Emergency physicians frequently encounter patients with atrial fibrillation that does not respond to pharmacologic intervention, and cardioversion is a common emergency department intervention. Pregnant women with unresponsive, new-onset “lone” atrial fibrillation are rare, and emergency physicians are likely not as conversant with the risks and benefits of cardioversion in this patient group. In hemodynamically unstable patients, in patients who are not responding to pharmacologic therapy, or whenever the risk of ongoing atrial fibrillation is considered high for the mother or the fetus cardioversion up to 400 J can be performed safely at all stages of pregnancy . It is a Class I recommendation with a C level of evidence . That is, risk to the fetus cannot be ruled out. While maternal cardioversion is unlikely to have significant effects on the fetus due to a high threshold for arrhythmogenesis and the minimal amount of current that reaches the uterus , continuous fetal monitoring should be utilized during the procedure, and cardioversion should be performed in a facility with the ability to perform an emergency C-section if needed. Previous reports note fetal arrhythmia developing as bradycardia or loss of variability after maternal cardioversion; both of which are indications for C-section .

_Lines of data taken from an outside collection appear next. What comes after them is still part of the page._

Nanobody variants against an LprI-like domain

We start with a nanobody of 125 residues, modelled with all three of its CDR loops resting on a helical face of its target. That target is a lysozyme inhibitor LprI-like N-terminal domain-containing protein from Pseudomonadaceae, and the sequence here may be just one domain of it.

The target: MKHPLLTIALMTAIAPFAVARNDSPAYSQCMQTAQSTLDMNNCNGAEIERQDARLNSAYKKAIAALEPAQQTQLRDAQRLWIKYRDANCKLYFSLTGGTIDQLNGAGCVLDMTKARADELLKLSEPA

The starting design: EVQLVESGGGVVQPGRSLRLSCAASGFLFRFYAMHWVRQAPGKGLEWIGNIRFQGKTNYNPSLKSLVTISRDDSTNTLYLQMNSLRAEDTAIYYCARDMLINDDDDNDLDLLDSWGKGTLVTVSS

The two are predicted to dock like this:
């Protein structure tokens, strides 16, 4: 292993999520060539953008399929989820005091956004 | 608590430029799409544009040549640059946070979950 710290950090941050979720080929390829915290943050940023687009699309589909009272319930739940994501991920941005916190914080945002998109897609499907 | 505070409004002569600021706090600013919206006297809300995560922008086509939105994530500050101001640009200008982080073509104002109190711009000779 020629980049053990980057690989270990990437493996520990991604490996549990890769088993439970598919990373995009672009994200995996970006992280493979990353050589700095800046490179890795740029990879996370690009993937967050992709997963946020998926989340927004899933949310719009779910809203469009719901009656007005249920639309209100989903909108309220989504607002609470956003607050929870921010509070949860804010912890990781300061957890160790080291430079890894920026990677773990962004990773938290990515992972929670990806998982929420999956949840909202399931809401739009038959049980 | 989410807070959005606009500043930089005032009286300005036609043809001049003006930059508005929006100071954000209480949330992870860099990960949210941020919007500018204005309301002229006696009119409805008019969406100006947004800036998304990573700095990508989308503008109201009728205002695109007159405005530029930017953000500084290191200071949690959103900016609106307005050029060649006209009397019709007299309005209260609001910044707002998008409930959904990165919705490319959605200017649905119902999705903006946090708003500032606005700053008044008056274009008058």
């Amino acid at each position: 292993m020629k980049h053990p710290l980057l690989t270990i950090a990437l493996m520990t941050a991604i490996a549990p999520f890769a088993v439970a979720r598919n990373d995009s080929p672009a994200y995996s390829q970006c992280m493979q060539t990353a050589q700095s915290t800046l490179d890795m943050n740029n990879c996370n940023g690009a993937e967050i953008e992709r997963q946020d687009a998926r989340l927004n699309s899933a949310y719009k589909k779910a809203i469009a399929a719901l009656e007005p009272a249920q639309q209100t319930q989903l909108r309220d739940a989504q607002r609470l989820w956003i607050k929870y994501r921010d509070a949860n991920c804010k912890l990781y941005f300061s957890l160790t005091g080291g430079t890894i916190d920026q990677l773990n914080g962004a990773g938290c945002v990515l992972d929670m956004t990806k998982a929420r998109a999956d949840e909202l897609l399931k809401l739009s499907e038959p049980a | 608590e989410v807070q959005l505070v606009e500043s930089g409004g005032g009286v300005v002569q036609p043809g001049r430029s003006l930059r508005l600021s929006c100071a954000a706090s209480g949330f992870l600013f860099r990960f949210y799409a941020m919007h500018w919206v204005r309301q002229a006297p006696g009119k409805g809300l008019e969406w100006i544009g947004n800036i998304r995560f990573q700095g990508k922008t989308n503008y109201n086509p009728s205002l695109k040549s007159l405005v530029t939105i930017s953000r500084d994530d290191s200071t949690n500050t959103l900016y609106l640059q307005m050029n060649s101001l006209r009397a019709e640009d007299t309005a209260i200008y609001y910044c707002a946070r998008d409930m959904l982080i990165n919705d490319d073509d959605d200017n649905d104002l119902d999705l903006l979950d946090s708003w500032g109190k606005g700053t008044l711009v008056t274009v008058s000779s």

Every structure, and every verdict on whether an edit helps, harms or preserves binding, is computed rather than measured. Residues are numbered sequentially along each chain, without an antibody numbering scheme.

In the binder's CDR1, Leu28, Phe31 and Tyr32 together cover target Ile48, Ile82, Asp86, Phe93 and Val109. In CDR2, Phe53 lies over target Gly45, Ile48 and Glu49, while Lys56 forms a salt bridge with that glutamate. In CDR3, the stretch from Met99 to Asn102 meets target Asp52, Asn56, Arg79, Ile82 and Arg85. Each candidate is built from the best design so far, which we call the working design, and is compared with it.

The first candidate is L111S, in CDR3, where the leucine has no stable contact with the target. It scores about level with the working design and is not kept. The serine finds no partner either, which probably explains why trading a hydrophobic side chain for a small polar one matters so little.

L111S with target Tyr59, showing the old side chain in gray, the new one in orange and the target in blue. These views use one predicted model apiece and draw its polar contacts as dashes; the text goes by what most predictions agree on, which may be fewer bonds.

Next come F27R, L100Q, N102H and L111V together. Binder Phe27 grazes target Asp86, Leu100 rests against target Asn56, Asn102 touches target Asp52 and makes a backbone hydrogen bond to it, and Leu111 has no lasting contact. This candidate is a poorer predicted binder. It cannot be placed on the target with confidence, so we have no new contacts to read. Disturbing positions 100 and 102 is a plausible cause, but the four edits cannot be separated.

In cases of atrial fibrillation occurring for longer than 48 hours, a transesophageal ECHO should be completed to evaluate atrial thrombus, and anticoagulation should be initiated prior to cardioversion [6, 8]. Vitamin K agonists, however, are teratogenic and therefore unfractionated or low molecular weight heparin should be used during the first trimester. During the third trimester, frequent laboratory testing is recommended to maintain appropriate levels of anticoagulation [8, 12].
3.1. “Why Should Emergency Physicians Be Aware of This?”
New-onset atrial fibrillation is rare in pregnancy but can increase the mortality and morbidity of the mother and fetus if not treated promptly. In the case of an unstable patient, cardioversion should be completed as quickly as possible. In a stable patient, effort should be made to determine the etiology of the arrhythmia, and treatment should follow accordingly. In the emergency department pharmacological intervention should be targeted toward rate control with Beta-blockers, calcium-channel blockers, or digoxin. In the case of our patient, management with diltiazem and digoxin was within European Society of Cardiology guidelines. Strict adherence to guidelines would have included beta-blocker as a first line medication. Once the rate is controlled, the provider should attempt to restore sinus rhythm chemically or electrically. In this case, the patient may require anticoagulation prior to cardioversion, with unfractionated or low molecular weight heparin. A high-risk obstetrician for the remainder of their pregnancy should follow these patients, and continued monitoring and treatment of her arrhythmia should be performed in conjunction with a cardiologist.
Conflict of Interests
The authors declare that there is no conflict of interests regarding the publication of this paper.